══ The data
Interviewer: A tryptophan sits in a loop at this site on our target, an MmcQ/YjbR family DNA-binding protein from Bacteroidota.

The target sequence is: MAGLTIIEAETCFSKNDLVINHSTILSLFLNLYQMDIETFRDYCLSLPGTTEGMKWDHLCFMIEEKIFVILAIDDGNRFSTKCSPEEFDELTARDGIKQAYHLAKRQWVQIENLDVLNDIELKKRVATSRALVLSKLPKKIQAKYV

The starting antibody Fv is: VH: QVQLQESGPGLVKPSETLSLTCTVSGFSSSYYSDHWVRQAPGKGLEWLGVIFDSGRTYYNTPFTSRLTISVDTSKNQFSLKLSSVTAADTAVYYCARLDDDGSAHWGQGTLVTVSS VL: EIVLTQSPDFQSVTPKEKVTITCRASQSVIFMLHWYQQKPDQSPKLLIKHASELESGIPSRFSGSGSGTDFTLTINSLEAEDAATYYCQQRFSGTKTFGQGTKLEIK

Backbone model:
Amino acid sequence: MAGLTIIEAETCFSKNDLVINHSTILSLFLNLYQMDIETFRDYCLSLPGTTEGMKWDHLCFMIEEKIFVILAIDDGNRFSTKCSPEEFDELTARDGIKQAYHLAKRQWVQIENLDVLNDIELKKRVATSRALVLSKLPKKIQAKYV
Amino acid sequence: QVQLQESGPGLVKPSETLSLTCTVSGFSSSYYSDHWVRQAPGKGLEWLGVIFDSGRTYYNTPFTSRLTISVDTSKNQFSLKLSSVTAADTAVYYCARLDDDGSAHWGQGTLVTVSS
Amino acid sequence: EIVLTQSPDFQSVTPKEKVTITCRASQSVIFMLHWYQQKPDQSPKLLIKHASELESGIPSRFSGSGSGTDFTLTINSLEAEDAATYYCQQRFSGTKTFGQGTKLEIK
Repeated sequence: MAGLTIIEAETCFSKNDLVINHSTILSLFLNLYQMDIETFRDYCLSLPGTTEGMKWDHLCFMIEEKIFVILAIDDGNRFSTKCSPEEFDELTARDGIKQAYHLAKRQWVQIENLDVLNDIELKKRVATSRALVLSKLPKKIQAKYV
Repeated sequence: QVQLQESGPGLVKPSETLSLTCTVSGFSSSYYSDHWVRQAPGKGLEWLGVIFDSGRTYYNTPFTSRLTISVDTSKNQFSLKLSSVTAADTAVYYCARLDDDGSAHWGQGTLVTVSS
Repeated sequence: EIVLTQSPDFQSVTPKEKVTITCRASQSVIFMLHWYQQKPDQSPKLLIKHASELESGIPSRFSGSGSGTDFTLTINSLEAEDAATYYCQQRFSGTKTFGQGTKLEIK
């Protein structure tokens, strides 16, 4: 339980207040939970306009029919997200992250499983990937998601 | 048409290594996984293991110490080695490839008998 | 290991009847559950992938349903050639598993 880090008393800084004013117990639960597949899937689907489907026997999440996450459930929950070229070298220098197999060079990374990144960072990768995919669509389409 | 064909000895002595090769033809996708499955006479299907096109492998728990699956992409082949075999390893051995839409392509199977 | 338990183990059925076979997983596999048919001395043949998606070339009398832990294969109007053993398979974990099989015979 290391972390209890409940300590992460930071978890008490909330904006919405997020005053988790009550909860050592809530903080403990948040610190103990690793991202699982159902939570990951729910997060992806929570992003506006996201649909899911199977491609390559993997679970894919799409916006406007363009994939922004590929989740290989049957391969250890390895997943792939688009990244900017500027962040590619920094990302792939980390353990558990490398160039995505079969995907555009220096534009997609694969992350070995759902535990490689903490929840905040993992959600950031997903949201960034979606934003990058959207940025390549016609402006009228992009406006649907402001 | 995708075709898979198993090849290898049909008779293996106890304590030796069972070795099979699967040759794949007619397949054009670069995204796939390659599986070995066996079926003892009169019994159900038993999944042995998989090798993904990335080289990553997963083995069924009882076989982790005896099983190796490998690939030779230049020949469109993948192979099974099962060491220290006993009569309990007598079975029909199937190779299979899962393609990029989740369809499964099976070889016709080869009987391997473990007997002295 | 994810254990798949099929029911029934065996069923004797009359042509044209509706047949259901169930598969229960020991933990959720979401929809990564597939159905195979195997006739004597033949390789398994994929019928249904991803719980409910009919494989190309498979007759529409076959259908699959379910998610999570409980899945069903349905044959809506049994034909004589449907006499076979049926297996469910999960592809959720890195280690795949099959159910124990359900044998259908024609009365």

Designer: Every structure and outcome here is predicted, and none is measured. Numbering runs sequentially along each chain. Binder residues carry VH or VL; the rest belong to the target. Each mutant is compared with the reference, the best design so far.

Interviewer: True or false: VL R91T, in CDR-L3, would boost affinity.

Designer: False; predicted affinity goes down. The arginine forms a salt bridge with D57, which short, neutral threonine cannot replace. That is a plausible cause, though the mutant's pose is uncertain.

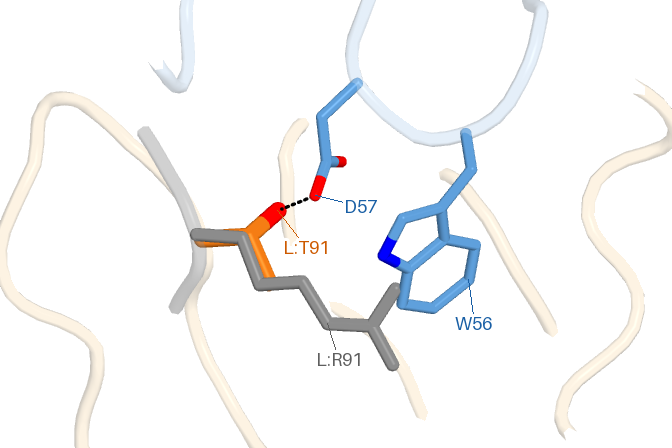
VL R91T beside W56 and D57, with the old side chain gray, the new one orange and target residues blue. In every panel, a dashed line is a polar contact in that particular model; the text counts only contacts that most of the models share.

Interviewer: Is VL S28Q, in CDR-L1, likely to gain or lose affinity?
════
══ The data
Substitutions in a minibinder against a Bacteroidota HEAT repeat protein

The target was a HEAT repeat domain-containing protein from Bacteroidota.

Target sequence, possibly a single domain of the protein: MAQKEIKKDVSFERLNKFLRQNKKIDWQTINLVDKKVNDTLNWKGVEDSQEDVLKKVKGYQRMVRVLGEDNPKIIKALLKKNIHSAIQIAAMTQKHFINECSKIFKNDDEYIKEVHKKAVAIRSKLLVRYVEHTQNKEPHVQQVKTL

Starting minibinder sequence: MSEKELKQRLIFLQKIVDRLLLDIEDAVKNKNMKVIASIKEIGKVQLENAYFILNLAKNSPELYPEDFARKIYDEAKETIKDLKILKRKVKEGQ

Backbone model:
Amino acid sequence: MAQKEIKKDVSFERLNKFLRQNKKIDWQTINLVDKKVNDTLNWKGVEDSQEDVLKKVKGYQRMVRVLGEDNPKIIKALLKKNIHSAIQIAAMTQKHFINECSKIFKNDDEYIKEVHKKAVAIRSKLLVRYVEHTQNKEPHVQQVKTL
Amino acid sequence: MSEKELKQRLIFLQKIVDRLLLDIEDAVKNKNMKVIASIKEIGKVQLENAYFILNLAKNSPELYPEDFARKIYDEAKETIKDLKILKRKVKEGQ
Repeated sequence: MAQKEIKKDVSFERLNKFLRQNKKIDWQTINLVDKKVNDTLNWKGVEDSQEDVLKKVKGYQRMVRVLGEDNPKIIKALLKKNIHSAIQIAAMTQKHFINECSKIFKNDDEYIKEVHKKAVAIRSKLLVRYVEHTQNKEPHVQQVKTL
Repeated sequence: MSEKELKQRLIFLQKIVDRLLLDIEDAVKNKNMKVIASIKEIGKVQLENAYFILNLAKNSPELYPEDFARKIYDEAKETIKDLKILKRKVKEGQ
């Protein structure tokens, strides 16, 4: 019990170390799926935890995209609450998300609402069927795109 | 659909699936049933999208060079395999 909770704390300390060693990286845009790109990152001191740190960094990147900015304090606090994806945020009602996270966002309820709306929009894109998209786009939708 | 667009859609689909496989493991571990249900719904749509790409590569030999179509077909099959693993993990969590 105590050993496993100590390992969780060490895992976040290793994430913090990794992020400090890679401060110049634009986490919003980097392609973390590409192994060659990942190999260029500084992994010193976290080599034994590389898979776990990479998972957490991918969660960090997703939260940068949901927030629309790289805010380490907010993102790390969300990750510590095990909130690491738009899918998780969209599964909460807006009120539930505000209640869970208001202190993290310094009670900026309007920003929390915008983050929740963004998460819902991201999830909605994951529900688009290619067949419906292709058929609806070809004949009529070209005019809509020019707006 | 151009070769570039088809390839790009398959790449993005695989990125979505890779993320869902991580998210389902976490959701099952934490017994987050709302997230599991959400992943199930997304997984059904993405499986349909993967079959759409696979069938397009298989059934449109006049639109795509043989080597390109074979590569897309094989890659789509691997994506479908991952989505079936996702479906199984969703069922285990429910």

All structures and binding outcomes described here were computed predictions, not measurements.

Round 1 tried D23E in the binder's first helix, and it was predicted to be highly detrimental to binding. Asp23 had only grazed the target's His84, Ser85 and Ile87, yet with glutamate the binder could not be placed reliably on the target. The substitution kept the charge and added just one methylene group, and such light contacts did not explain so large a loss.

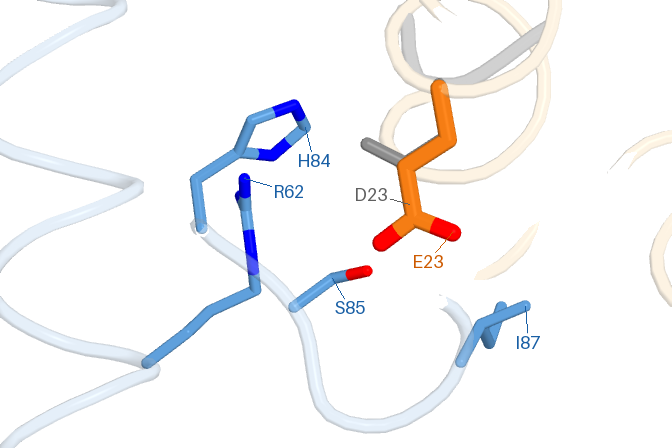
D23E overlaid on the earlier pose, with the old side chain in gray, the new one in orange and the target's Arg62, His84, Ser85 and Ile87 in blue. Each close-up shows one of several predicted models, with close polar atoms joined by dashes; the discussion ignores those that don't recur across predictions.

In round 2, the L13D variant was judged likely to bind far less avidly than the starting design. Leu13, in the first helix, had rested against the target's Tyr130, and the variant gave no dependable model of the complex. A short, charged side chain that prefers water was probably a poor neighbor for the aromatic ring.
════
■ **Problem**:
Look above for the line with "Designer: Every structure", then give again exactly every line from there through the line with "Interviewer: Is VL", skipping the pictures.

■ **Result**:
Designer: Every structure and outcome here is predicted, and none is measured. Numbering runs sequentially along each chain. Binder residues carry VH or VL; the rest belong to the target. Each mutant is compared with the reference, the best design so far.

Interviewer: True or false: VL R91T, in CDR-L3, would boost affinity.

Designer: False; predicted affinity goes down. The arginine forms a salt bridge with D57, which short, neutral threonine cannot replace. That is a plausible cause, though the mutant's pose is uncertain.

VL R91T beside W56 and D57, with the old side chain gray, the new one orange and target residues blue. In every panel, a dashed line is a polar contact in that particular model; the text counts only contacts that most of the models share.

Interviewer: Is VL S28Q, in CDR-L1, likely to gain or lose affinity?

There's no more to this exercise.